» The problem
Using the records that follow, reproduce exactly the lines starting at the line containing "Proline in place of Leu27, with" and ending at the line containing "Designer: The model makes". Include both end lines and no pictures.

» Data supplied
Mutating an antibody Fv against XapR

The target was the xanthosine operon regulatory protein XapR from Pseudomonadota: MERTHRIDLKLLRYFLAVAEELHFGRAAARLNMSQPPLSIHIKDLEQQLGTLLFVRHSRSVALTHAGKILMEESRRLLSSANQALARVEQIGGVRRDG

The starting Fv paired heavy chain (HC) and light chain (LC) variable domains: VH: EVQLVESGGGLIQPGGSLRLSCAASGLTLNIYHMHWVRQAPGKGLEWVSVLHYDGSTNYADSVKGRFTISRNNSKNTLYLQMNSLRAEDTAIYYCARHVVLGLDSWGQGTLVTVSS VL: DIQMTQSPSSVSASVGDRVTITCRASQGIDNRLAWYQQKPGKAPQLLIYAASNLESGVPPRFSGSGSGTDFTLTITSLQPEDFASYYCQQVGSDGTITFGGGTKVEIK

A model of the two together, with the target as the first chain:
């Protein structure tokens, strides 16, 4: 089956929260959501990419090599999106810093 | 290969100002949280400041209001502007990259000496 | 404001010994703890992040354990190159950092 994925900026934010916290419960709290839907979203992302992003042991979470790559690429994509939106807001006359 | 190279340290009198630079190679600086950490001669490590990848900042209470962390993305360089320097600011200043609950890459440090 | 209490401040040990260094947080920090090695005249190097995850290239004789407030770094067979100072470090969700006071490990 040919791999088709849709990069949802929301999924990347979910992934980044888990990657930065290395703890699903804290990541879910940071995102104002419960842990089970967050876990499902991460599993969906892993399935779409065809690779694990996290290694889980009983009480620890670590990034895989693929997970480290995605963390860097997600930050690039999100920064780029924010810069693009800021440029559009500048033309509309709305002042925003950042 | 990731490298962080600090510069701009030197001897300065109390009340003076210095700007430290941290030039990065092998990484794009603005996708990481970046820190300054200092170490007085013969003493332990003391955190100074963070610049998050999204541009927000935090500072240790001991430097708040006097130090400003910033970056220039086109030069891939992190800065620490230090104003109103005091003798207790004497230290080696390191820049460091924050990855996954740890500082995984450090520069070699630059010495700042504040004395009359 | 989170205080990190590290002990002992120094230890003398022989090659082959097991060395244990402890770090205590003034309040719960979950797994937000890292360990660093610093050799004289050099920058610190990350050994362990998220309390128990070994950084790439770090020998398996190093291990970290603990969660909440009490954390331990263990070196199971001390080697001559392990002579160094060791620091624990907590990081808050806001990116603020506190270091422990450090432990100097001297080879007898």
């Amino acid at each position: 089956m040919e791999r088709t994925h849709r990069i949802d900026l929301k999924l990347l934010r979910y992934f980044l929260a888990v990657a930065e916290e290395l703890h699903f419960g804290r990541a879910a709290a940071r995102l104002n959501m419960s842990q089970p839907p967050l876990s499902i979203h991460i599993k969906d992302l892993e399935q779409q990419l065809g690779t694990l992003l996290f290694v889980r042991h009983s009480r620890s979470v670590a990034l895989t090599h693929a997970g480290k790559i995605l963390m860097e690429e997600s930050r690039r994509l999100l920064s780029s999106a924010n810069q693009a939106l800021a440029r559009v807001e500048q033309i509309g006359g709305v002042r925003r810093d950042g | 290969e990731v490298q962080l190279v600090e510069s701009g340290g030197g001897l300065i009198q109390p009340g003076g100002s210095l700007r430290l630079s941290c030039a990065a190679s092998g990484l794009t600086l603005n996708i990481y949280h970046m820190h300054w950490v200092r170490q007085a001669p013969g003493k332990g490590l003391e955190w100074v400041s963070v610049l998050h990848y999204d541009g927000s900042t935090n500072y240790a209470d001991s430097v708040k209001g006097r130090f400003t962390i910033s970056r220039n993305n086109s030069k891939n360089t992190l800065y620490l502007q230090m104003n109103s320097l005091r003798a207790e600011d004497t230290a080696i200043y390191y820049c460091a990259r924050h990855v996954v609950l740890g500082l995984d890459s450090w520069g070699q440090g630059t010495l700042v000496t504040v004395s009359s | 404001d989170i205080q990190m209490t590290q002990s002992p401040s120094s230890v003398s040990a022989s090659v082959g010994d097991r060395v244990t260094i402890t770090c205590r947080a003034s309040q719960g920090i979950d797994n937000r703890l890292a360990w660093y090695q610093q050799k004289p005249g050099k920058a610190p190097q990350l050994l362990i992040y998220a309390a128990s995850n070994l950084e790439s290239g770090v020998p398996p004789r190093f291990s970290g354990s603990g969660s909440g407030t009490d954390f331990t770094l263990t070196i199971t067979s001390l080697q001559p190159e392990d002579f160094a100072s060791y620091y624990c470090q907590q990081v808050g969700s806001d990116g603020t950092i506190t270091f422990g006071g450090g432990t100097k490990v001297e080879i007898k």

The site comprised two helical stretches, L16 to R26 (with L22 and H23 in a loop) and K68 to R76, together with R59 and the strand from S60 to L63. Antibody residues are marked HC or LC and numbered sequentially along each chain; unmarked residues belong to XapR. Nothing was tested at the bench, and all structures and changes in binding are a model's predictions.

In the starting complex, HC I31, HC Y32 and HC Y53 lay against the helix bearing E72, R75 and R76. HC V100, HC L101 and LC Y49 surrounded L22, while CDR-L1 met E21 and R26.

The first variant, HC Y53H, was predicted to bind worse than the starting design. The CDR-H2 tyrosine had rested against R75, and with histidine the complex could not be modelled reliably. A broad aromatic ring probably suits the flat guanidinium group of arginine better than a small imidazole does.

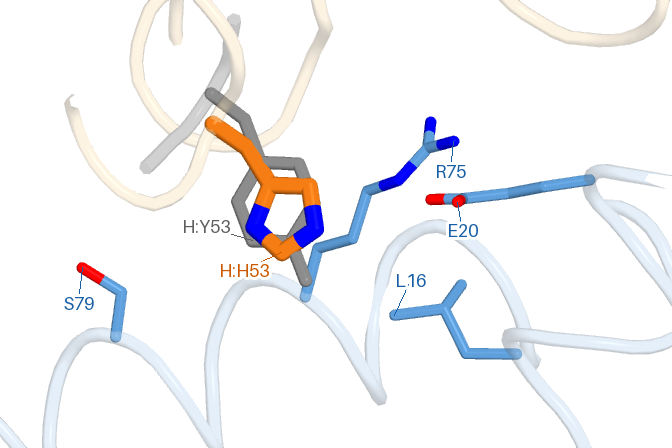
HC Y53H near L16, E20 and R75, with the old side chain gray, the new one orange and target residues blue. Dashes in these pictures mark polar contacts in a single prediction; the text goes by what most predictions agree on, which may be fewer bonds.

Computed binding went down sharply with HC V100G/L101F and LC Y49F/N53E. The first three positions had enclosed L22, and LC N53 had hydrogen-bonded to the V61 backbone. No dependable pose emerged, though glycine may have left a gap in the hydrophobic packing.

--

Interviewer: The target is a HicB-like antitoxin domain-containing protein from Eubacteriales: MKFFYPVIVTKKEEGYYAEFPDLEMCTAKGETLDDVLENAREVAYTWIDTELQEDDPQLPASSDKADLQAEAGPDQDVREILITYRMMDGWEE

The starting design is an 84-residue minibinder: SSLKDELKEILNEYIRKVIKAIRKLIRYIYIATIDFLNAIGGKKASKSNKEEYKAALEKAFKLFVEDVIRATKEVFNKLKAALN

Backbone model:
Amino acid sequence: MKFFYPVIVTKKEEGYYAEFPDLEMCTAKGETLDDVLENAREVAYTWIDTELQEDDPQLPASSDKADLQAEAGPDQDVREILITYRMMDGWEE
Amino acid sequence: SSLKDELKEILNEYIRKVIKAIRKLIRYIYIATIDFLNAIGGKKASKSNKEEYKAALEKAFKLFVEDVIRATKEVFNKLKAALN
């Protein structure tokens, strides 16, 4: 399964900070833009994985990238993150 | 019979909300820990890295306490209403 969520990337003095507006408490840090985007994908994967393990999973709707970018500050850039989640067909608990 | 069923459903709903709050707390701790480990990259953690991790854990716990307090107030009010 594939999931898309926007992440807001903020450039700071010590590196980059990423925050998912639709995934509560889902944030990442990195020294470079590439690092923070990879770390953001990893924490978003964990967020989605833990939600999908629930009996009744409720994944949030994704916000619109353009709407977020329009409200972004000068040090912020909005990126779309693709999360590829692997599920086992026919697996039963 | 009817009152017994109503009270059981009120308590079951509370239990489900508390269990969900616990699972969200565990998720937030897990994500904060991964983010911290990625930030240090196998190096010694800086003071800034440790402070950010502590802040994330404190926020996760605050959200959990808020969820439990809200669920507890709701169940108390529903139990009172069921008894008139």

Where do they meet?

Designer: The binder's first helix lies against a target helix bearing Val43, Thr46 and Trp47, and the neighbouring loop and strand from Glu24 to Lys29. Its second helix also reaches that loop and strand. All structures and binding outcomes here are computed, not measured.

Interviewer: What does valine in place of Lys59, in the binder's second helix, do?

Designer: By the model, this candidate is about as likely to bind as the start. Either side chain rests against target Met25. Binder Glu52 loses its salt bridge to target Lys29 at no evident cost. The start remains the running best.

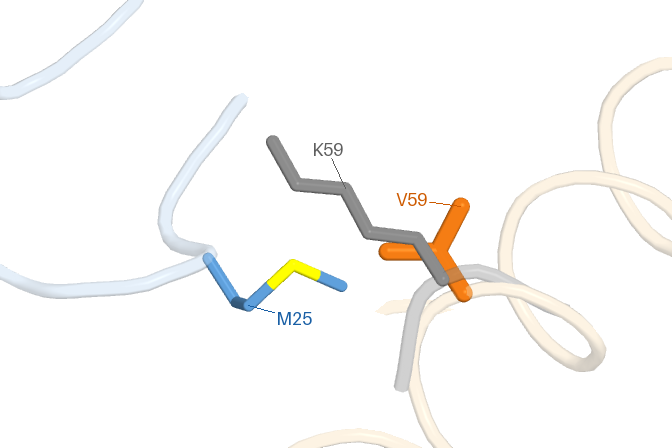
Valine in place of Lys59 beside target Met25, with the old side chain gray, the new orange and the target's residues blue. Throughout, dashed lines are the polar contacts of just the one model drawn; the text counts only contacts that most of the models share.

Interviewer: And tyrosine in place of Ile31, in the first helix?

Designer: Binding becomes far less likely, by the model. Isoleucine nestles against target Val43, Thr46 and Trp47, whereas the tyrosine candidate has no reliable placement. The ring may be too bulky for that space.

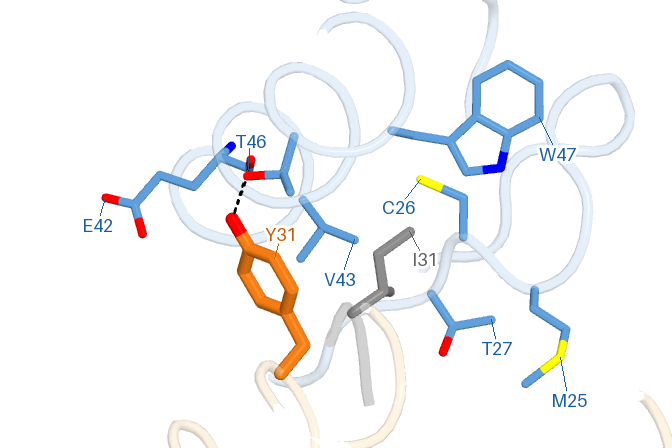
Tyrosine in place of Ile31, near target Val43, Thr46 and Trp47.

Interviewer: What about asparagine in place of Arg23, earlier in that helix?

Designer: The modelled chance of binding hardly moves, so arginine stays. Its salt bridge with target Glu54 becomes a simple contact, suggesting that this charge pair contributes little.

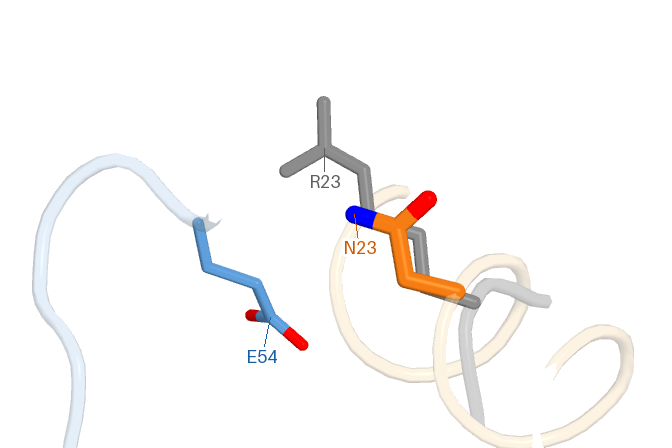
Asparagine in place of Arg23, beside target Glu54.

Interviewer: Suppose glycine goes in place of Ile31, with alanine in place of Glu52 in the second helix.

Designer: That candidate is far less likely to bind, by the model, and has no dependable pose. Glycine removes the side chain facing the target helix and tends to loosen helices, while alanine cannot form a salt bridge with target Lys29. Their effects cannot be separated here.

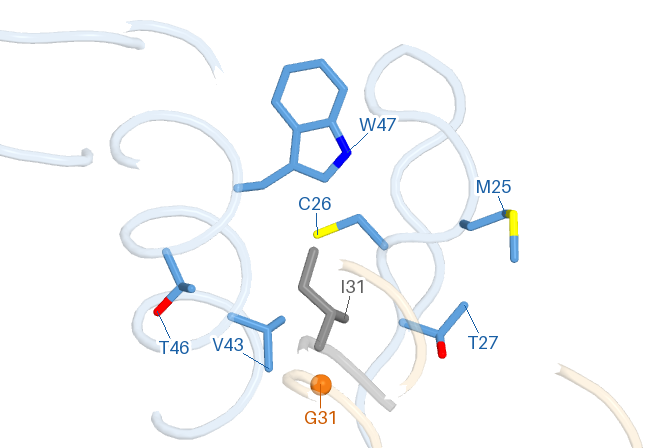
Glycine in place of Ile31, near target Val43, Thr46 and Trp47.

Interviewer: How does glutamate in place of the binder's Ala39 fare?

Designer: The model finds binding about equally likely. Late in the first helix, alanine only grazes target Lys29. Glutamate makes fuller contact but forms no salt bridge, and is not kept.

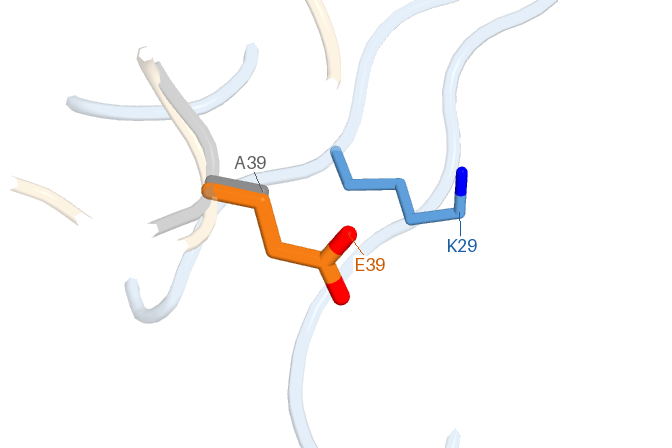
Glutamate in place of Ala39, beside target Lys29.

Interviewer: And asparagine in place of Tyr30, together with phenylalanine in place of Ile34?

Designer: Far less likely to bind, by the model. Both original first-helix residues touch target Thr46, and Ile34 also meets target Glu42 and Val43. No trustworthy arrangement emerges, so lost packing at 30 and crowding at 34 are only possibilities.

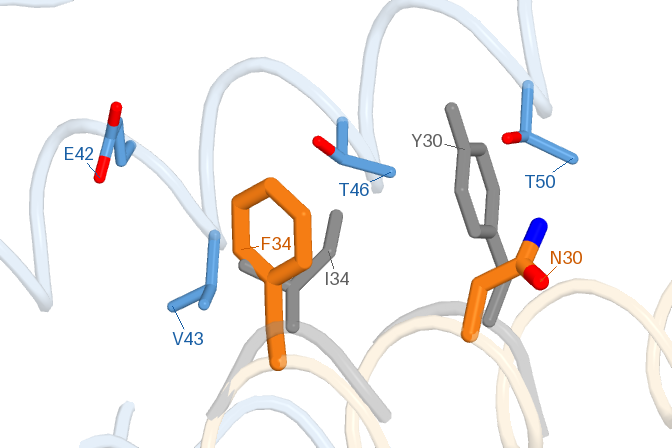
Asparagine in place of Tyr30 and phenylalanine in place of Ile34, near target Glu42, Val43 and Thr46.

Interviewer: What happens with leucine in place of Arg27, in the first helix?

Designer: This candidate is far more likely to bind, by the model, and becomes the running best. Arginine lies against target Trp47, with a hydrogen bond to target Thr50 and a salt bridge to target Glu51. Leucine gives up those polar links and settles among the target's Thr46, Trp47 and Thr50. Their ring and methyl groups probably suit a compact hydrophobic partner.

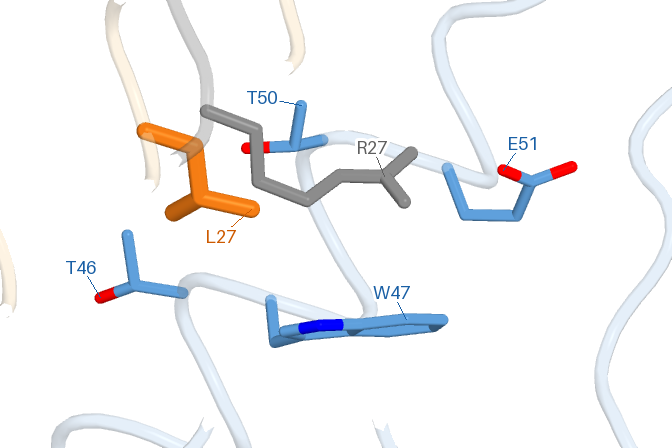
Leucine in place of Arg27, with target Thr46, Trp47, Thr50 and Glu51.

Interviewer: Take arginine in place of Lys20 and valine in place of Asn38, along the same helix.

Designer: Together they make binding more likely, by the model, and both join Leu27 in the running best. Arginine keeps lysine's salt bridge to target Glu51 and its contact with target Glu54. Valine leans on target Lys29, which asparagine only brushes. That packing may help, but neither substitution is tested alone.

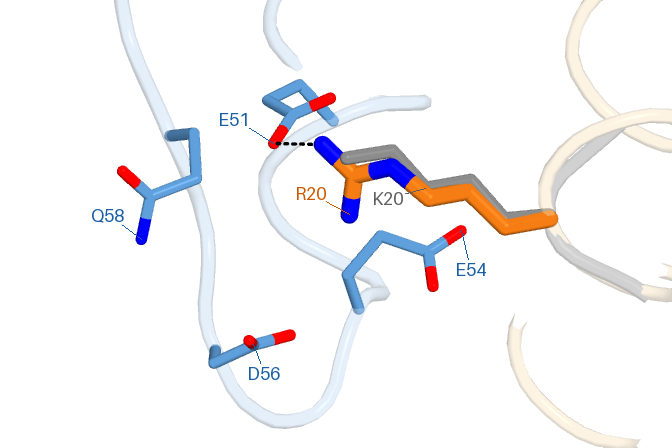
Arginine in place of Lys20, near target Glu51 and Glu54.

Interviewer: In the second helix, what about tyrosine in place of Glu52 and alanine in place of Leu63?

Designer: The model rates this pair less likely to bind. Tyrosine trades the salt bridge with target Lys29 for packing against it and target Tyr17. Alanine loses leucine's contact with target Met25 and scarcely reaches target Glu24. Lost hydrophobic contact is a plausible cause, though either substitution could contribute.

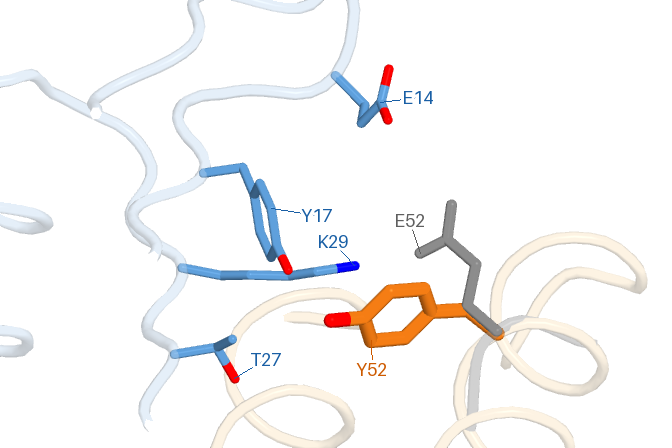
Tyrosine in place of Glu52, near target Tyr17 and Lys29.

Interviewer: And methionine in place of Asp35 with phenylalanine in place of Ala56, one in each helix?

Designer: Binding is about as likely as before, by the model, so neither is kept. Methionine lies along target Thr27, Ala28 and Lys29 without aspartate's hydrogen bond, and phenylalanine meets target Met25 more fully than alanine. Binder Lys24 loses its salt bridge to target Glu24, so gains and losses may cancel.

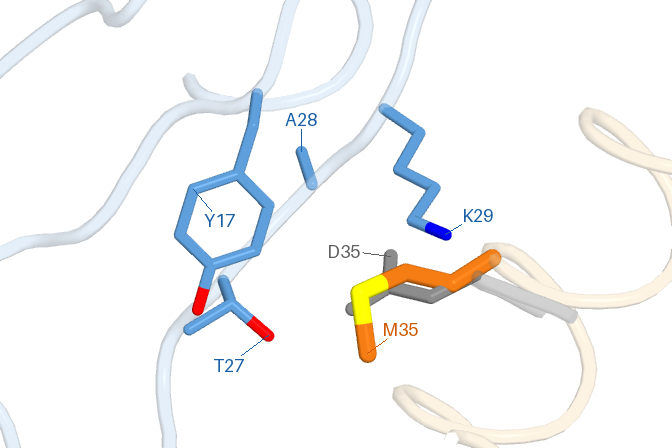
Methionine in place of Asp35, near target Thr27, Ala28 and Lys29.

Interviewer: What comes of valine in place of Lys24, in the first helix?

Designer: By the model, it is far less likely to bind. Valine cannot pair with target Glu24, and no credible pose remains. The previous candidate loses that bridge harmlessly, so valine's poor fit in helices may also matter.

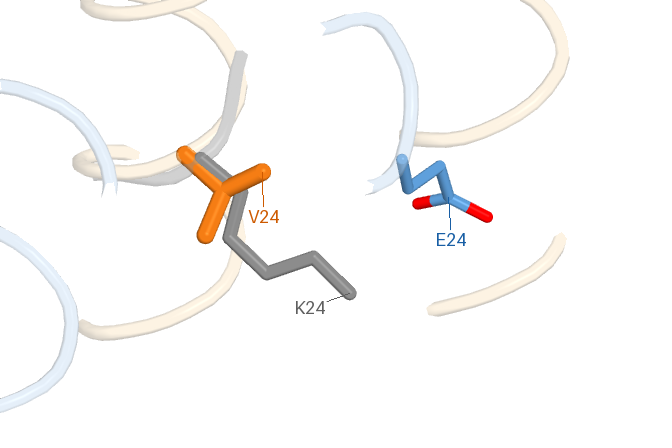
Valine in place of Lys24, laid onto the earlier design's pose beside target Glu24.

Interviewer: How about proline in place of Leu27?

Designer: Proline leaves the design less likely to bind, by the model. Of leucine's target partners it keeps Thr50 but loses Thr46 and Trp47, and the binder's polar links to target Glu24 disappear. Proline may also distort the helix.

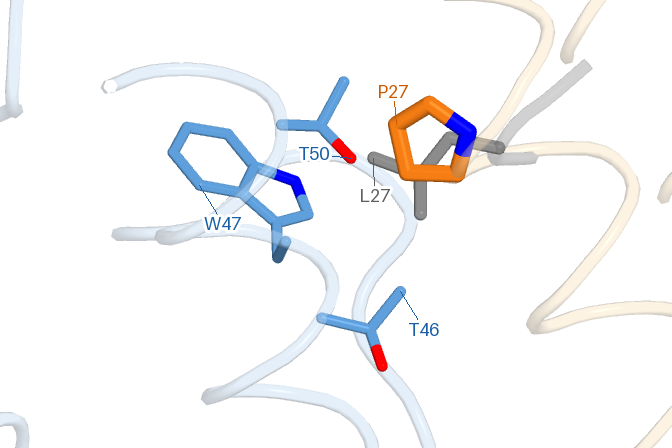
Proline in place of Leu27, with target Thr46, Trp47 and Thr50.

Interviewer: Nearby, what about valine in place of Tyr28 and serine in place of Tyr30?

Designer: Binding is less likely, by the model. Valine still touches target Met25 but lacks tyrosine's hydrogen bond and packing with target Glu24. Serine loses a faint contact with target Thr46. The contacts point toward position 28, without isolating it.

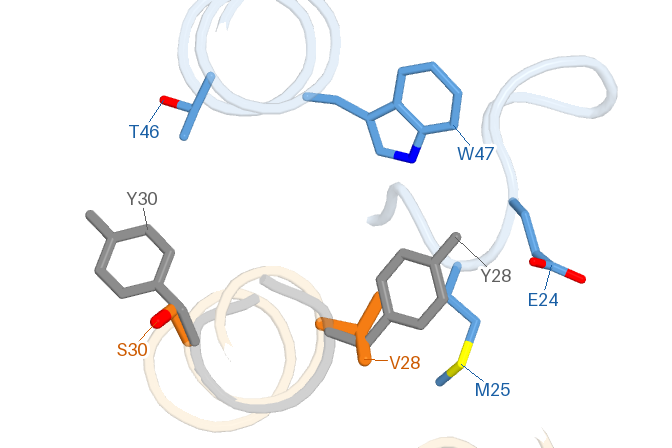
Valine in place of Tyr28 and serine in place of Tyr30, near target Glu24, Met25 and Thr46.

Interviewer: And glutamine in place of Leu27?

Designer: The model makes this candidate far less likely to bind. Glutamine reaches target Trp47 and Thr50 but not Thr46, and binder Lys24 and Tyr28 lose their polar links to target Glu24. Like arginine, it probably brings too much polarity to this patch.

» Answer to this exercise
Proline in place of Leu27, with target Thr46, Trp47 and Thr50.

Interviewer: Nearby, what about valine in place of Tyr28 and serine in place of Tyr30?

Designer: Binding is less likely, by the model. Valine still touches target Met25 but lacks tyrosine's hydrogen bond and packing with target Glu24. Serine loses a faint contact with target Thr46. The contacts point toward position 28, without isolating it.

Valine in place of Tyr28 and serine in place of Tyr30, near target Glu24, Met25 and Thr46.

Interviewer: And glutamine in place of Leu27?

Designer: The model makes this candidate far less likely to bind. Glutamine reaches target Trp47 and Thr50 but not Thr46, and binder Lys24 and Tyr28 lose their polar links to target Glu24. Like arginine, it probably brings too much polarity to this patch.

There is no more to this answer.